В тот вечер бабушкины слова застигли меня врасплох. Я-то думала, что она одна на всем свете понимает, что я давным-давно выбыла из игры. Я не заслуживаю радости жизни. Неужели даже моя единственная драгоценная родная душа, бабушка, тоже этого не понимала? К тому времени я прожила на свете лет больше, чем было моей матери, когда холодным вечером она отправилась в ресторанчик, где ее ждали подруги. Кто я такая, чтобы мне было дозволено радоваться?
— Ты видишь в жизни один только негатив, — продолжала бабушка.
— Весь позитивный семейный генофонд достался тебе, — ответила я.
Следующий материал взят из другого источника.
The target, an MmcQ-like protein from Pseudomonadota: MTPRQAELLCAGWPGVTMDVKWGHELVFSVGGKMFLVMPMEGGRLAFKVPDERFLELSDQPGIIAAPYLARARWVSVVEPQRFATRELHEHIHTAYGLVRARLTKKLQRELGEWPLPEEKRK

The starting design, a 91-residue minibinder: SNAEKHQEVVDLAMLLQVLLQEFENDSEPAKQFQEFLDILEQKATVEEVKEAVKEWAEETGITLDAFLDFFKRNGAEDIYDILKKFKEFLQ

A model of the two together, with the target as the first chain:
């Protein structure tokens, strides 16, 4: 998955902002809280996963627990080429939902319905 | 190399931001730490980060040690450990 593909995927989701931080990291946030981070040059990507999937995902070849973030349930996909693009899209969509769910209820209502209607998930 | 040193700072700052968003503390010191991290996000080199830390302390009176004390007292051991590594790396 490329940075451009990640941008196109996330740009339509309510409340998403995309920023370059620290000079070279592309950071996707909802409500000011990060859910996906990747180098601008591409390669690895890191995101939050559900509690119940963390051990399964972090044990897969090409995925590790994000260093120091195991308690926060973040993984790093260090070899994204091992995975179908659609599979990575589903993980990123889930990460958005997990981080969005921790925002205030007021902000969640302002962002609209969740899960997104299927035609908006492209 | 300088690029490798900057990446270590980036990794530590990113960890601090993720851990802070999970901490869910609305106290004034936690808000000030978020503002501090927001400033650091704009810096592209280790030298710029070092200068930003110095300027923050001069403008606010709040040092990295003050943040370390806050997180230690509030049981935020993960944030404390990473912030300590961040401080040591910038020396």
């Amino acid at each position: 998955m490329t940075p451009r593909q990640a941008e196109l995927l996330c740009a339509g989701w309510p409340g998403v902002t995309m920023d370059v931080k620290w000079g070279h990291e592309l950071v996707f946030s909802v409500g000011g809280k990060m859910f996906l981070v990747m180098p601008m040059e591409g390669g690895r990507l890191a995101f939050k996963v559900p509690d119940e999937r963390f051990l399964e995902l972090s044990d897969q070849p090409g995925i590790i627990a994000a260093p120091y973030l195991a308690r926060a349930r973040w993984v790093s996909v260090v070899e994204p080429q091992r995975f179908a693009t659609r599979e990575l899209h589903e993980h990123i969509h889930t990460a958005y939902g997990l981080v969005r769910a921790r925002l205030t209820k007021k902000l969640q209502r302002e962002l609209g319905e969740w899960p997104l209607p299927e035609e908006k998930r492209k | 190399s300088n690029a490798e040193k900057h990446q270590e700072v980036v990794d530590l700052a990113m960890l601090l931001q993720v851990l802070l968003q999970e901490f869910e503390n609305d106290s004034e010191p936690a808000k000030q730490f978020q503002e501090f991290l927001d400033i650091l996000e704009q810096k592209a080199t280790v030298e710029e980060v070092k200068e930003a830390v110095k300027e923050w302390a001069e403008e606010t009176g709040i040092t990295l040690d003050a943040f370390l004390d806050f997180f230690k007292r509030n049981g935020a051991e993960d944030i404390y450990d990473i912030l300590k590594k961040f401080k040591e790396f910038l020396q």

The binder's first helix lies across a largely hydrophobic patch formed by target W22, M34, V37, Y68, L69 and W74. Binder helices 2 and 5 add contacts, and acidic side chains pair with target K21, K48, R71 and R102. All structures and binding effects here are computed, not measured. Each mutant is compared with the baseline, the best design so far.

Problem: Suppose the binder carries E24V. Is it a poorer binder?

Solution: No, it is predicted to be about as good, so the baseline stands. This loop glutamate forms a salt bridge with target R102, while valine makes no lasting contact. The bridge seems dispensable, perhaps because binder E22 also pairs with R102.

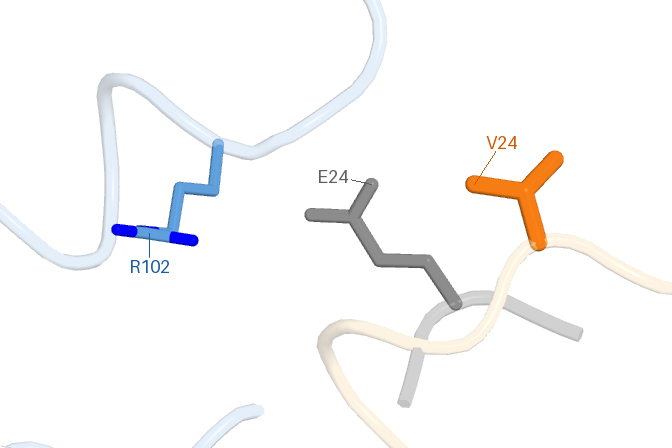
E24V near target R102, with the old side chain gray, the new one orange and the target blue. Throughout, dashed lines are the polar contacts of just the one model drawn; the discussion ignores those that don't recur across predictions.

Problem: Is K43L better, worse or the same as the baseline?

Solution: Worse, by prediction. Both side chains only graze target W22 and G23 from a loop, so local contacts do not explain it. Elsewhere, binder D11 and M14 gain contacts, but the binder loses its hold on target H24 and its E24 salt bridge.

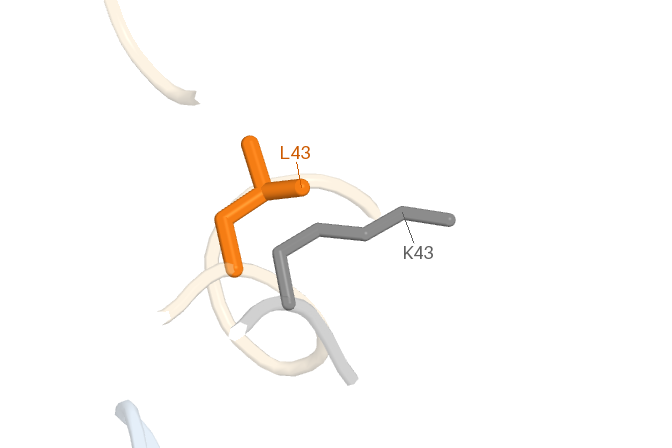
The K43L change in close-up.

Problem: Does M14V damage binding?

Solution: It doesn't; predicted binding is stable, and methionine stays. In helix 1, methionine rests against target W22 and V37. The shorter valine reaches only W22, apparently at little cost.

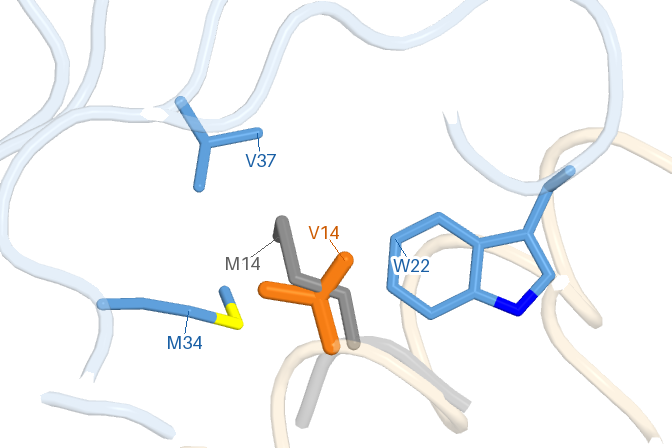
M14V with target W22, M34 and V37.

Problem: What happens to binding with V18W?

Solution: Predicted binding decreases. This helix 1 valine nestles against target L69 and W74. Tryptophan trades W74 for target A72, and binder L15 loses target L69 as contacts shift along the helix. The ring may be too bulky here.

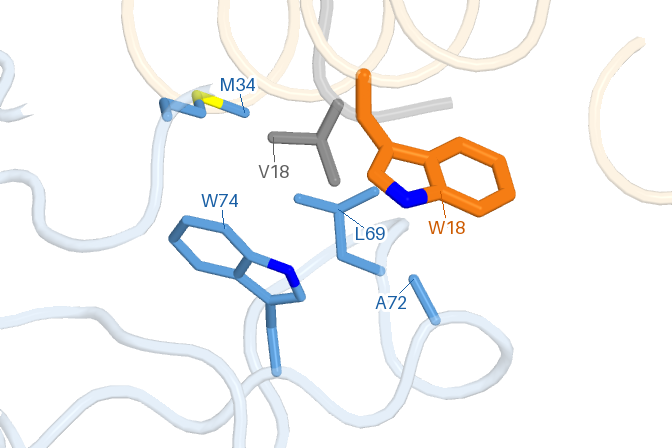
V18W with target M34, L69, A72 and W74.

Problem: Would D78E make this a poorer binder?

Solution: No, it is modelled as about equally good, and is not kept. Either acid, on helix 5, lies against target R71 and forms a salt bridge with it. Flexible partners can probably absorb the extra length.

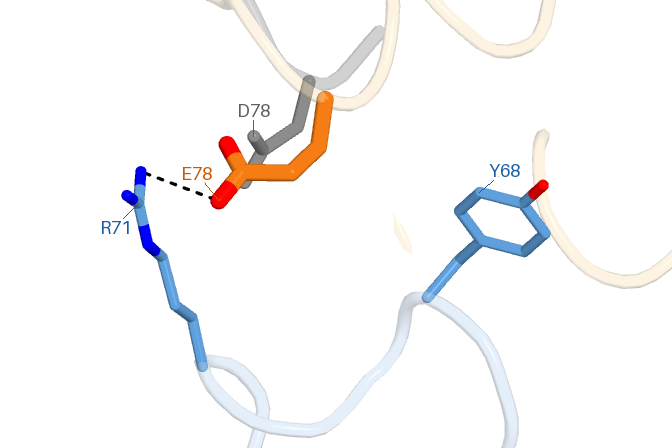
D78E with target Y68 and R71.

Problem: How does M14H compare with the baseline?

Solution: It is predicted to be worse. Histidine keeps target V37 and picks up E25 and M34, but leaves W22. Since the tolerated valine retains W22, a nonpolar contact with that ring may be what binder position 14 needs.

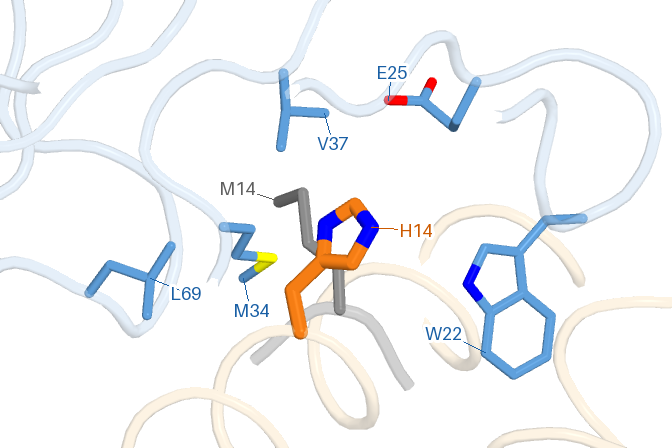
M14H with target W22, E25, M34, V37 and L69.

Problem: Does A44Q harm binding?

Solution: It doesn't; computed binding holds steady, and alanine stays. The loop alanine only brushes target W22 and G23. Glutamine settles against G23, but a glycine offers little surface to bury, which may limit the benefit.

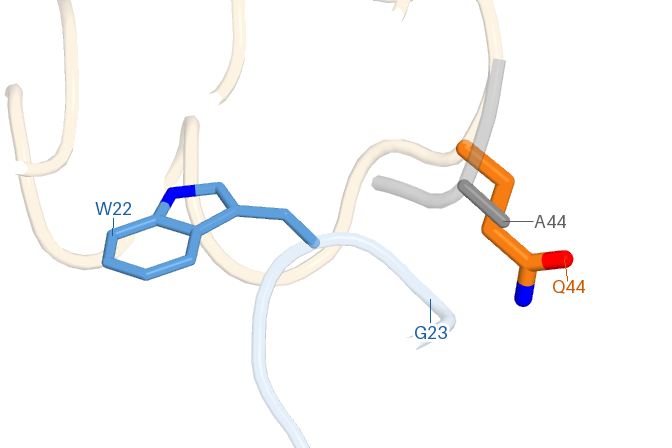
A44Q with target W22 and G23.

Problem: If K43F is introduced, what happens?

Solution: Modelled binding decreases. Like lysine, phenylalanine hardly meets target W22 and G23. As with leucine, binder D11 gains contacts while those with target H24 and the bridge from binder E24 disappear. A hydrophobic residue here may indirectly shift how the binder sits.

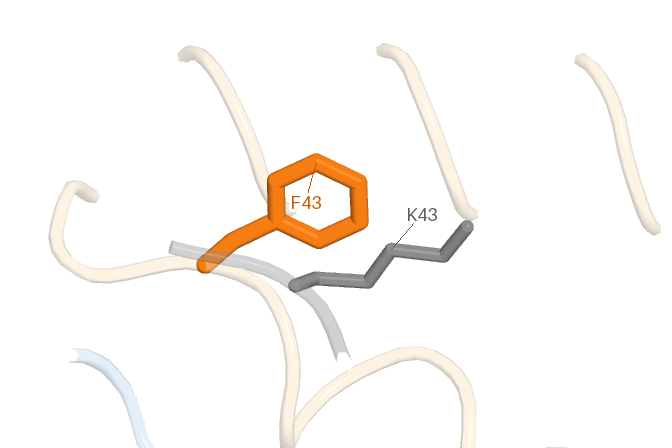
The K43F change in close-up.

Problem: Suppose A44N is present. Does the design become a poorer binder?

Но она меня удивила. Учитывая состояние ее дел, учитывая состояние дел в мире.
Перед концом, измученная болезнью, перестала радоваться жизни даже бабушка. Она стала плакать во сне. Это было невыносимо. Я оставляла присматривать за ней кошку, которая досталась мне по наследству, и та лежала, свернувшись клубком на функциональной кровати, взятой в больнице напрокат, а я сама выходила на крыльцо глотнуть свежего воздуха. В воздухе чувствовался привкус соли. Была весна, и сосновая пыльца летала повсюду; одежда от нее была желтой, будто покрытая серной пылью. В ту ночь я пожелала, чтобы жизнь моя изменилась и я начала бы ее заново, все равно где, в Париже или в Лондоне. Или в Италии, или хоть в Нью-Йорке, где я училась в старших классах. Сменить кожу, уйти и не оглядываться. Я тогда не знала, как начинают новую жизнь. Все мои знания ограничивались смертью, и не успела я понять, что делаю, как пожелала, чтобы бабушкины страдания закончились. Пожелала, чтобы мир этот выпустил ее из своих лап.
Потом я уснула на диванчике, а она умерла. Рядом с ней оставалась кошка, которая разбудила меня своим мяуканьем, и я сразу поняла, что случилось. Нед мог приехать в Нью-Джерси только через несколько дней, потому что в Орловском университете шла сессионная неделя, и пришлось отложить похороны. Он увидел, что мои дела плохи, едва только вошел в комнату. Я была похожа на птичку, которую выпустили на свободу из клетки, а она не умела летать и была в состоянии лишь вспорхнуть на подоконник. Всю свою жизнь в душе я лелеяла планы побега из Нью-Джерси, а теперь не могла себя заставить даже переступить порог гостиной. Я почти ничего не ела, кроме разве что кукурузных хлопьев с молоком. Перестала мыться, и от меня, как от всякой заброшенной развалины, исходил слабый запах плесени. В библиотеку мне пришлось съездить — чтобы сказать, что я не вернусь. Все огорчились. Джек прислал милую записку на полицейском бланке, где сообщал, что соскучился по мне больше, чем сам ожидал, и надеется, что я вернусь. Только я и не думала возвращаться. Мне не хотелось переодеваться и не нужны были ни библиографические изыскания, ни автосекс с чужим человеком, который был мне безразличен. Порой я с утра до вечера так и просиживала в халате. У меня не было сил умываться, смотреть в зеркало, открывать дверь, выходить из дома.